The prosecution alleges that 67 Bosniaks from a convoy of civilians that was fleeing Teocak on July 14, 1992 were killed in the village of Lokanj.

Jovanovic said that he left the village but his colleague stayed in order to question seven or eight captives.

When asked what happened to the captured Bosniaks, the witness said he heard from his colleague later on that all of them were killed because local residents wanted revenge for the deaths of two men who had been killed while the convoy was passing through.

Jovanovic said that the Bosniaks were found in a hollow in a meadow, but the women and children were separated from the men and sent to Zvornik by bus.

Goran Maksimovic, Ljiljan Mitrovic, Slavko Peric, Mile Vujevic, Vukasin Draskovic, Gojko Stevanovic, Rajo Lazarevic and Mico Manojlovic are on trial for involvement in the attack on the convoy from Teocak.

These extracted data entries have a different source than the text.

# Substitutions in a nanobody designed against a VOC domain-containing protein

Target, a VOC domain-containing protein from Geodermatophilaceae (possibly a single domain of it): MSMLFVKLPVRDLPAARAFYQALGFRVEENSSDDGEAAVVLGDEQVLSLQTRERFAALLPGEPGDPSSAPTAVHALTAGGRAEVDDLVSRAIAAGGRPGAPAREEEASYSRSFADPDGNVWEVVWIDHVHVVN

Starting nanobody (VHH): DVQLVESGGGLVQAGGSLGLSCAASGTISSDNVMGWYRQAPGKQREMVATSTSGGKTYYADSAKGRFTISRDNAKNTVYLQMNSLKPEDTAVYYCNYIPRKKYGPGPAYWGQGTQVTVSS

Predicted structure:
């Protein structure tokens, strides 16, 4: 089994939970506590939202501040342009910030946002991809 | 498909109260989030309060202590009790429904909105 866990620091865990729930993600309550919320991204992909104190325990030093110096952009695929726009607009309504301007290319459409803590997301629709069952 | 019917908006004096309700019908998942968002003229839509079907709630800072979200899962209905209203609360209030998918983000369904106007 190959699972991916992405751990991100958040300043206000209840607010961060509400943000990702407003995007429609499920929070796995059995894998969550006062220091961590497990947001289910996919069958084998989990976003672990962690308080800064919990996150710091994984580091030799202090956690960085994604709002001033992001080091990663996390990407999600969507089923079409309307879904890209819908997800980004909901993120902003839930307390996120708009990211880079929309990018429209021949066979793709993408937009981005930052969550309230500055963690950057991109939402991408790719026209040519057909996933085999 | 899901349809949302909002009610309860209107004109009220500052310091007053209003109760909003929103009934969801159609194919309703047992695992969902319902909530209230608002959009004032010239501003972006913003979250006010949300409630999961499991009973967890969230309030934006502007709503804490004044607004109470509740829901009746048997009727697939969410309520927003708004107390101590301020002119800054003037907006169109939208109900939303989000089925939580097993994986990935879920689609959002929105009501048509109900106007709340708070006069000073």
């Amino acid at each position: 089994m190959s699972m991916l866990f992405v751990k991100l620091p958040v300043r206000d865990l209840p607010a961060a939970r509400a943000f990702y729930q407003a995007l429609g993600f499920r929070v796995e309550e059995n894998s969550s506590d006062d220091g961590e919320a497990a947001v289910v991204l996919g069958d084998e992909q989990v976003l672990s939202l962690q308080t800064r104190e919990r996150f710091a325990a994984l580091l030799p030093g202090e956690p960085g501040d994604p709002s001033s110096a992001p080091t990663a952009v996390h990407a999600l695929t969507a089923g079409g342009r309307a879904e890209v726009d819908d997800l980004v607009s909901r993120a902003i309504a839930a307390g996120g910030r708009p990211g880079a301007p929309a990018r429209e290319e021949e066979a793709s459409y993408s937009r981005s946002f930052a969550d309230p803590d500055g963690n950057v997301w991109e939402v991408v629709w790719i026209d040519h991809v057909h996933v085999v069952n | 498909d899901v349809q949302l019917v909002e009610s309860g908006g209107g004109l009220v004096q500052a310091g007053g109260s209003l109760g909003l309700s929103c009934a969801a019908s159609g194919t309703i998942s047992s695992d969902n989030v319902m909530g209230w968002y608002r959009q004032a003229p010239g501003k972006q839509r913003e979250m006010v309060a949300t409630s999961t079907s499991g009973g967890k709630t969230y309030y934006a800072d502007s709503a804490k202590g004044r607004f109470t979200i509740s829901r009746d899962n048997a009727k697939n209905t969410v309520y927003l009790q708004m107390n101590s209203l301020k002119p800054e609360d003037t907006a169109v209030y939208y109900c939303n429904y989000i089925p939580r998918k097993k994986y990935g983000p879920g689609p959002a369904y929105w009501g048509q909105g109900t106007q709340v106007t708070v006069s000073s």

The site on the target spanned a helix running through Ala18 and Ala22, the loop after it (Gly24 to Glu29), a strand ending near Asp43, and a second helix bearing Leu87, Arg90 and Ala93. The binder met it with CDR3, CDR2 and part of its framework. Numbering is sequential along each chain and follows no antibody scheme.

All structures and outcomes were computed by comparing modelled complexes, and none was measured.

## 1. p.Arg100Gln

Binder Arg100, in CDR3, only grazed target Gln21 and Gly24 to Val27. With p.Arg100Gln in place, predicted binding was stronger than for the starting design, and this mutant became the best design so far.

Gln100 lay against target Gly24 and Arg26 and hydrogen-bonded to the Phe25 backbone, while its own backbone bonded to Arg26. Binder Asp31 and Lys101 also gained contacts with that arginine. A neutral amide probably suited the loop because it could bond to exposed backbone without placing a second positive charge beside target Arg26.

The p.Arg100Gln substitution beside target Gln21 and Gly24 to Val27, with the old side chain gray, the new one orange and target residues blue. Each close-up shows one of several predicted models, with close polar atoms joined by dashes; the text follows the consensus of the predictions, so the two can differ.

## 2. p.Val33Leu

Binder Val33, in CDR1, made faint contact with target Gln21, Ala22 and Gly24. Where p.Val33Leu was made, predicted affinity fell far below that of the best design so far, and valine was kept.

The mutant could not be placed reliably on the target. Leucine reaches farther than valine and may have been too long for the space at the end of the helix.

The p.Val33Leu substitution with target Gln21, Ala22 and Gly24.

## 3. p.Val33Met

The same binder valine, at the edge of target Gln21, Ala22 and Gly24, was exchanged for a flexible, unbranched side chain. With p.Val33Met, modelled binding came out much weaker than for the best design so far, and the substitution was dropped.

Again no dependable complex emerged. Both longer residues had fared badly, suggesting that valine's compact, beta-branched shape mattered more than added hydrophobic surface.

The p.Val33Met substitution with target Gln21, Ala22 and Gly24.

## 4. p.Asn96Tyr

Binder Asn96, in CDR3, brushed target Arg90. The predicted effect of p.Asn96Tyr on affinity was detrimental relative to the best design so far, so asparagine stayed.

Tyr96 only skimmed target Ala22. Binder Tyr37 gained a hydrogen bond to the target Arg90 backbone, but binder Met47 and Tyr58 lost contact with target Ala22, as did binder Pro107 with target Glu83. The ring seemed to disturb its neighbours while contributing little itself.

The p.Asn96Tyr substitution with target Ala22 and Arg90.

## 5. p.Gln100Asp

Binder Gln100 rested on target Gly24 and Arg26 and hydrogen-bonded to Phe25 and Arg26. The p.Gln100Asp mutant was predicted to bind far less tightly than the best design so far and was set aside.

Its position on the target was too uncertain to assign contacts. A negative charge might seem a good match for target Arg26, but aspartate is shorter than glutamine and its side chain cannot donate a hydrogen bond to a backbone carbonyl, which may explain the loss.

They are also accused of escorting and guarding 76 civilians, 67 of whom were killed in the village of Lokanj.

According to the charges, Maksimovic was the commander of the Interventions Unit of the Public Security Station in Ugljevik and Mitrovic was his deputy, while Slavko Peric was the commander of the Lokanj Company of the Zvornik Brigade of the Bosnian Serb Army. The other defendants were members of the same unit.

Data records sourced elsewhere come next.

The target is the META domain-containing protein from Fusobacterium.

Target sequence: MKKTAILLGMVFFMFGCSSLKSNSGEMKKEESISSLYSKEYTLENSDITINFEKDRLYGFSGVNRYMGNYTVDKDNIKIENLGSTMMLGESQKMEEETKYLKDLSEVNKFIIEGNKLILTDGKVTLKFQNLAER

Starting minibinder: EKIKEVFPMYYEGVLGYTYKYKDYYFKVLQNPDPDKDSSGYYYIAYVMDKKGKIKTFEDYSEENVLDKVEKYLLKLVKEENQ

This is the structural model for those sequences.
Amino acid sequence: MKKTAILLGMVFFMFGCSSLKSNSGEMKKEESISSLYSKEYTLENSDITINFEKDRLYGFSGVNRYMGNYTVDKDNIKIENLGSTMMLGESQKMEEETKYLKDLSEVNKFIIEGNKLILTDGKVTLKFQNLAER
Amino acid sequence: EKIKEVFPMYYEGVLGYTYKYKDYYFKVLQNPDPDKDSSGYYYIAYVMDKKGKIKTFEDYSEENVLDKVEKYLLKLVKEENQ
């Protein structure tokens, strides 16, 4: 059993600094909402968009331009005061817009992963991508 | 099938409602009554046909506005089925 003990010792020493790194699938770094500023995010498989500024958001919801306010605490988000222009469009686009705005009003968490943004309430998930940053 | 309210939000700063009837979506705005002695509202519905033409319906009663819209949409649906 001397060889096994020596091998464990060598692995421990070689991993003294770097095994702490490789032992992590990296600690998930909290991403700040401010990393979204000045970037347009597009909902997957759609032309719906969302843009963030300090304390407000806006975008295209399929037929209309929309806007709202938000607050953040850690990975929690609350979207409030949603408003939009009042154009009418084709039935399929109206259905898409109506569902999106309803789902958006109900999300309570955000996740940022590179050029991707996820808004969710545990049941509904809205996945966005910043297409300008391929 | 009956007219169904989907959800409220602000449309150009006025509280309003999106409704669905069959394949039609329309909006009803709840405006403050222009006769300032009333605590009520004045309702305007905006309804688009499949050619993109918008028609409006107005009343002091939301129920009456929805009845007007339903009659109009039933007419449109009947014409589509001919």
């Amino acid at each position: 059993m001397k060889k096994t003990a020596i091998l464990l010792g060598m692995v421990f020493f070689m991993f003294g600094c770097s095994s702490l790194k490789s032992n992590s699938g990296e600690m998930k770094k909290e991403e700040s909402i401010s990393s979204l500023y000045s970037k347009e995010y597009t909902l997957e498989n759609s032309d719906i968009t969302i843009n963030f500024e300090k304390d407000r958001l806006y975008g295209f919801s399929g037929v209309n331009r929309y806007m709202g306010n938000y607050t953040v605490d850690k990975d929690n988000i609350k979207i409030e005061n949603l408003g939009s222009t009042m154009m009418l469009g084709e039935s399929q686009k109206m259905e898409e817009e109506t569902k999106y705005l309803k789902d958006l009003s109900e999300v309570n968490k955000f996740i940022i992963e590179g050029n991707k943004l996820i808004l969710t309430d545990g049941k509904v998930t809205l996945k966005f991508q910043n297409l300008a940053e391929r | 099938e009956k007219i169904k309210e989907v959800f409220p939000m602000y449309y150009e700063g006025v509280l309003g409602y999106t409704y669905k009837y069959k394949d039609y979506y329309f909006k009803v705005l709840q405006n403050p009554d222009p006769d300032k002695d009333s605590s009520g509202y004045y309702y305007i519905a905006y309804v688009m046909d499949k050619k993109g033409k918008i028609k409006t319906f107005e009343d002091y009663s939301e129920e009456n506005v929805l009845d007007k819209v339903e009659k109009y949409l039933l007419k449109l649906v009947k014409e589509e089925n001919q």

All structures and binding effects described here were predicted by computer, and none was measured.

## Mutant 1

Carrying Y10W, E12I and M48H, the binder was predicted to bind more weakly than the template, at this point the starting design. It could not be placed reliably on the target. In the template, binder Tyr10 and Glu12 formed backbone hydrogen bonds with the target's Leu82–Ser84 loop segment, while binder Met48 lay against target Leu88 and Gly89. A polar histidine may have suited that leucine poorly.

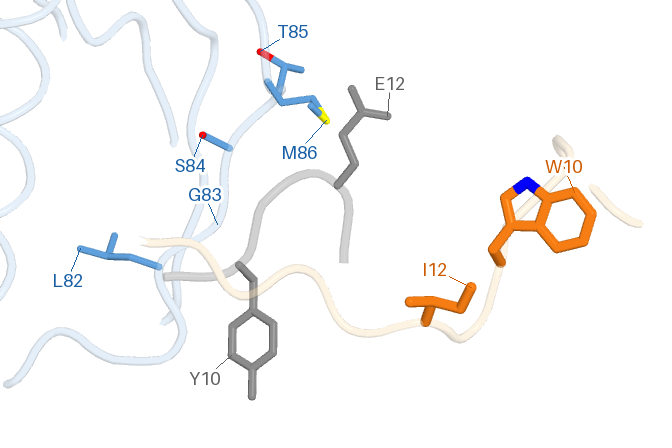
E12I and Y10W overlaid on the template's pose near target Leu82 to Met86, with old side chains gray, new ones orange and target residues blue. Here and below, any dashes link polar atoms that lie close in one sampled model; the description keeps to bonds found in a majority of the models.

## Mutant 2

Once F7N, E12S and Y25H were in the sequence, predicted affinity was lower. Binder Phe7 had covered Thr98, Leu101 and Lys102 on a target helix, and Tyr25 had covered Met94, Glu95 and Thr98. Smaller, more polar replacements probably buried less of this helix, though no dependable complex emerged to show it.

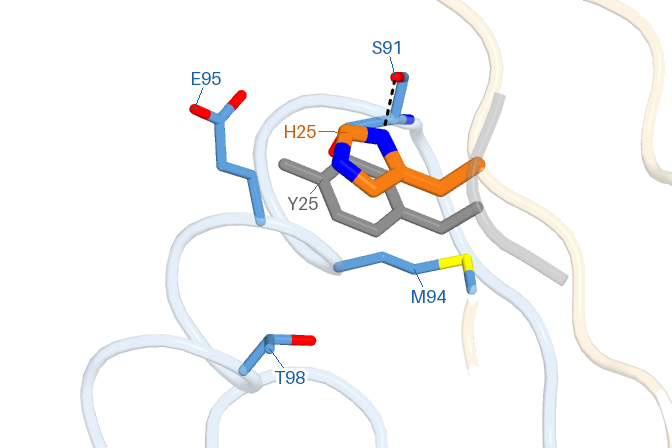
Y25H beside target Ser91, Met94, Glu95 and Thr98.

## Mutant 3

In a separate hearing at the state court on Monday, a protected witness said he was captured and taken to a detention facility called Crna Kuca (Black House) in the village of Kruscica in the Kotor-Varos municipality in 1993.

The witness said that while he was held in the house, he was beaten up frequently, and that a policeman called Zaim Bilal used to beat him more often than the others.

According to the witness’s testimony, he was captured as a member of the Croatian Defence Council and put into the basement at Crna Kuca, where other detainees were held as well.

He said that defendant Minet Akeljic was the first person he spoke to there.

“I think he was the commander, because everyone else obeyed his orders. I had not known him from before, but I heard other policemen addressing him by his first and last name,” the witness explained.

He said he knew other detainees by sight, as they were residents of the neighbouring village of Gacice in the Vitez municipality of Vitez.

When he arrived, he noticed that they looked scared.

Minet Akeljic, Saban Haskic, Senad Bilal, Hazim Patkovic and Semsudin Djelilovic are on trial for crimes against Croat civilians and prisoners of war in Kruscica from July to November 1993.

The indictment alleges that Akeljic, the former commander of the military police with the First Battalion of the Bosnian Army’s 325th Mountain Brigade, and Haskic, Bilal, Patkovic and Djelilovic, all former members of the unit, mentally and physically abused prisoners at Crna Kuca.